Every climber should feel free to decide how close to the edge he wants to push. For me, no mountain is worth a life, no route a finger or toe. Perhaps our expedition this year was out of touch with the trend towards light and fast ascents in the Himalaya: we used oxygen and climbed an easier route. But we also succeeded and brought everyone home in excellent health. On my own summit day, my teammates and Sherpa friends helped enormously, which only increased my pleasure in the experience. Going up the “standard” route was steep, exciting and fun, and it was a great personal adventure for me. And isn’t that at the core of why we all climb?

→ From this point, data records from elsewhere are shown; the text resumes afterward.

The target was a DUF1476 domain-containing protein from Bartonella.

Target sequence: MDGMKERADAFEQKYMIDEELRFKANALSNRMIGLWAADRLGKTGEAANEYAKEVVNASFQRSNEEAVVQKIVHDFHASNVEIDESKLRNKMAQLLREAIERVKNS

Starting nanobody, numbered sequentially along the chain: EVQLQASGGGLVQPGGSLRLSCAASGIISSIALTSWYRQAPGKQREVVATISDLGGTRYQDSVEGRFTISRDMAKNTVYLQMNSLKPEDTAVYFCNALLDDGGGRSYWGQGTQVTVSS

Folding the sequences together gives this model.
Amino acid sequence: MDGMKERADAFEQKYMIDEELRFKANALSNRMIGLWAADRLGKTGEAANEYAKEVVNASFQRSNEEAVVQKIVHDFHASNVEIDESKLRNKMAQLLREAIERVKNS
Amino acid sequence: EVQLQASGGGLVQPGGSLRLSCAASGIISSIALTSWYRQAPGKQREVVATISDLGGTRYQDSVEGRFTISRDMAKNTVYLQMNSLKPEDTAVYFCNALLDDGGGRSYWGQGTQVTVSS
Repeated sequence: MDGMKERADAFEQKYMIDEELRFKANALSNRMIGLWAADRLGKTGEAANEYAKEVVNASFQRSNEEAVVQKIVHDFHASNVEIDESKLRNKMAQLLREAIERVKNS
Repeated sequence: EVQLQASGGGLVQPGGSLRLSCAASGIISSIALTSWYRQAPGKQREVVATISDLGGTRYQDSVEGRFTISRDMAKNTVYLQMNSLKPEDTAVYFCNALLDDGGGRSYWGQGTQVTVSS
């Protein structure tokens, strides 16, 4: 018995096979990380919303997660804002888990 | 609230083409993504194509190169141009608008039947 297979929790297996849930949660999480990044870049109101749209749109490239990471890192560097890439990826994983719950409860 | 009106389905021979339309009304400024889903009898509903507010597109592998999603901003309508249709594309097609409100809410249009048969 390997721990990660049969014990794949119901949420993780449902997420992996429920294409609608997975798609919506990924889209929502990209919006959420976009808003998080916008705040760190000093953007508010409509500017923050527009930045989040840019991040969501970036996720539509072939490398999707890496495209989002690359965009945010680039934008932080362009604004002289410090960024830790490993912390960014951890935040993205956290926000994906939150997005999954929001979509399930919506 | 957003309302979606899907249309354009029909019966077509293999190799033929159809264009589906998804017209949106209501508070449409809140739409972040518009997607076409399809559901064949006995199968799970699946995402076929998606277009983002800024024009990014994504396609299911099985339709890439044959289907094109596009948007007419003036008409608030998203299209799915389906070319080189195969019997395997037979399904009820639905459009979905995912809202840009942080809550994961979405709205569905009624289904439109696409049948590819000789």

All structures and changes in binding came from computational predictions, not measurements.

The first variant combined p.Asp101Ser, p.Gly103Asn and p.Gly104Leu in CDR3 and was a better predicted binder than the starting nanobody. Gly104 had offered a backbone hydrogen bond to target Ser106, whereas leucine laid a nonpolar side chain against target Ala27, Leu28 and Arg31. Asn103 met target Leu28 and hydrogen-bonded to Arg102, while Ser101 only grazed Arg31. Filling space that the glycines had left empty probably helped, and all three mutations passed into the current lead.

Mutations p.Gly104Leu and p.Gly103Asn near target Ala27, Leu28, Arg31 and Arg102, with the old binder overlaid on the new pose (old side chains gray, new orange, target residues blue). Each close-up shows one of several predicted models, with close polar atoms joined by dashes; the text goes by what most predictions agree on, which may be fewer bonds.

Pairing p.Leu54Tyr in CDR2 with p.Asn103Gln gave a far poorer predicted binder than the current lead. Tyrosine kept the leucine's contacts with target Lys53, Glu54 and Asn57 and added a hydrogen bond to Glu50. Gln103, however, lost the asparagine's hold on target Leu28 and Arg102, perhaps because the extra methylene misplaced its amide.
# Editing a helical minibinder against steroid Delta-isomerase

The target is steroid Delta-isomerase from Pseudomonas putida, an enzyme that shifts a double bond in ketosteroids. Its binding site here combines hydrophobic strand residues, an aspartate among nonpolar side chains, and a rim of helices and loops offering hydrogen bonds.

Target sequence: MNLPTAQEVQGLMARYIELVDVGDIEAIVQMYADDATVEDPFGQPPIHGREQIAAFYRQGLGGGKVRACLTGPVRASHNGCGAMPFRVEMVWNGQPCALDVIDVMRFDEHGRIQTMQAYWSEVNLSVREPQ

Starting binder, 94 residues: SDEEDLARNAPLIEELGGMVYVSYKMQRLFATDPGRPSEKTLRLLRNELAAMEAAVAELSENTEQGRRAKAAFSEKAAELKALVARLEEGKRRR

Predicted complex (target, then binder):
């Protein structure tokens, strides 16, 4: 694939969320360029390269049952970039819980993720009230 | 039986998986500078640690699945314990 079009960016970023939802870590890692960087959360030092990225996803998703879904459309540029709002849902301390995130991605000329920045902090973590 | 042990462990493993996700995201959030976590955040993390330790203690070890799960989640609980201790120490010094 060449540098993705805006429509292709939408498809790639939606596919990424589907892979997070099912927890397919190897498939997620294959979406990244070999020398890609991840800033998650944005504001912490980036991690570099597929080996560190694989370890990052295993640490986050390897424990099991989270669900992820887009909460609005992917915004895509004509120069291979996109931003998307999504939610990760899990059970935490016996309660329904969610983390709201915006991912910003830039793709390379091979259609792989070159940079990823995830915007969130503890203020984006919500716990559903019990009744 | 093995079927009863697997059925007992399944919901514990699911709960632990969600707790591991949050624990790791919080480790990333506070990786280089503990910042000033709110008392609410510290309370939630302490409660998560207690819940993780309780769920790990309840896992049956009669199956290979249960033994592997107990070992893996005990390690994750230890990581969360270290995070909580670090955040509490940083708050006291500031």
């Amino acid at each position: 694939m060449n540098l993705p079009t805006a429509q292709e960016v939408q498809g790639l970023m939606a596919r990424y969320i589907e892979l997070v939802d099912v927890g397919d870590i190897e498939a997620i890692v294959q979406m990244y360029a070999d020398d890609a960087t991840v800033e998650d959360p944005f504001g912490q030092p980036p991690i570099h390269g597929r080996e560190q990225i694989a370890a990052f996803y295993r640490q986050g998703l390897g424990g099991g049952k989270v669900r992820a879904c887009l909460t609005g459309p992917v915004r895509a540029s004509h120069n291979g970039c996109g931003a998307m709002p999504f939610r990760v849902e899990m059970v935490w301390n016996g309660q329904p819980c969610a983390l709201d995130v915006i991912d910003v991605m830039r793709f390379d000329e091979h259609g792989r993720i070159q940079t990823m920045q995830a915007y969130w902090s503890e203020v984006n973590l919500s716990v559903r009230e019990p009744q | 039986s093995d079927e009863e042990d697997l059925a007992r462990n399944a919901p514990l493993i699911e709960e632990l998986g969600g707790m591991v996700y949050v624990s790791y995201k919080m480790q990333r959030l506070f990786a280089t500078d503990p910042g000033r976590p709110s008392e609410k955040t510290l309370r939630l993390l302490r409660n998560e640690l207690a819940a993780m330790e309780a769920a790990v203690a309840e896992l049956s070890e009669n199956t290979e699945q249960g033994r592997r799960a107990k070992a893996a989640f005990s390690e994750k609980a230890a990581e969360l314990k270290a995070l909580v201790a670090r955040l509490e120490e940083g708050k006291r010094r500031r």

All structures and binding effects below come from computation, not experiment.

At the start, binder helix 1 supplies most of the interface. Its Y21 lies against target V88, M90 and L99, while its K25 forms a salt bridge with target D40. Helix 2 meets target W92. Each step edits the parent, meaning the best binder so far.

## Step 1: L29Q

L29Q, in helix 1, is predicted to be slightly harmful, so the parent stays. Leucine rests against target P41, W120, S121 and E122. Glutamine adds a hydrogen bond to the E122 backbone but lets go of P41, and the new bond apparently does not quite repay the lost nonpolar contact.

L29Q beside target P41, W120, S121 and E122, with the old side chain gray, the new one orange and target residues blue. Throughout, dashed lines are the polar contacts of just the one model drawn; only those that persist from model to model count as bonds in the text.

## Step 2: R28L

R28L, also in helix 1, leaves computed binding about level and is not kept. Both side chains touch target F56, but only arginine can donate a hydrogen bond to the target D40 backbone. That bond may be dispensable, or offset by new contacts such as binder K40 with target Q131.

Considering the carnage this fall on Everest and on K2 two years ago, perhaps we should think again about what is important in mountaineering. The death rate among the best climbers attempting state-of-the-art ascents above 8000 meters has reached an unacceptable level. Another major problem is that with multiple permits being given out for the same routes, numerous teams now swarm over the world’s biggest peaks. This increases the danger and diminishes the experience for everyone and will certainly lead to more political and safety problems in the future. Unfortunately, the issue of granting permits is out of control.
But we do have control over how we choose to climb. Despite the numbers of people, the firsts and the records, my vote for the top billing in this year’s circus goes to Johnny Petroske and Steve Ruoss, who gave up their summit attempt to save the life of a fellow climber. That is what being a real mountaineer is all about.
This is part of an article which we have been given permission to reprint. It appeared on page 51 of Climbing of February 1989.
Summary of Statistics:
Area: Mahalangur Himal, Nepal.
Ascents: Mount Everest, 8488 meters, 29,028 feet, via the South-Col route, Summit reached on September 29, 1988 (Allison, Pasang Gyalzen); on October 2, 1988 (Luce, Tabin, Dawa Tsering, Nima Tashi, Phu Dorje).
Personnel: James Frush, leader; Donald Goodman, deputy leader; Stacy Allison, Diana Dailey, Peggy Luce, Stephen Ruoss, M.D., Geoffrey Tabin, M.D., Jean Ellis, David Hambly, John Petroske, Charles Schertz; Robert Singer and Lawrence MacBean, Base-Camp managers.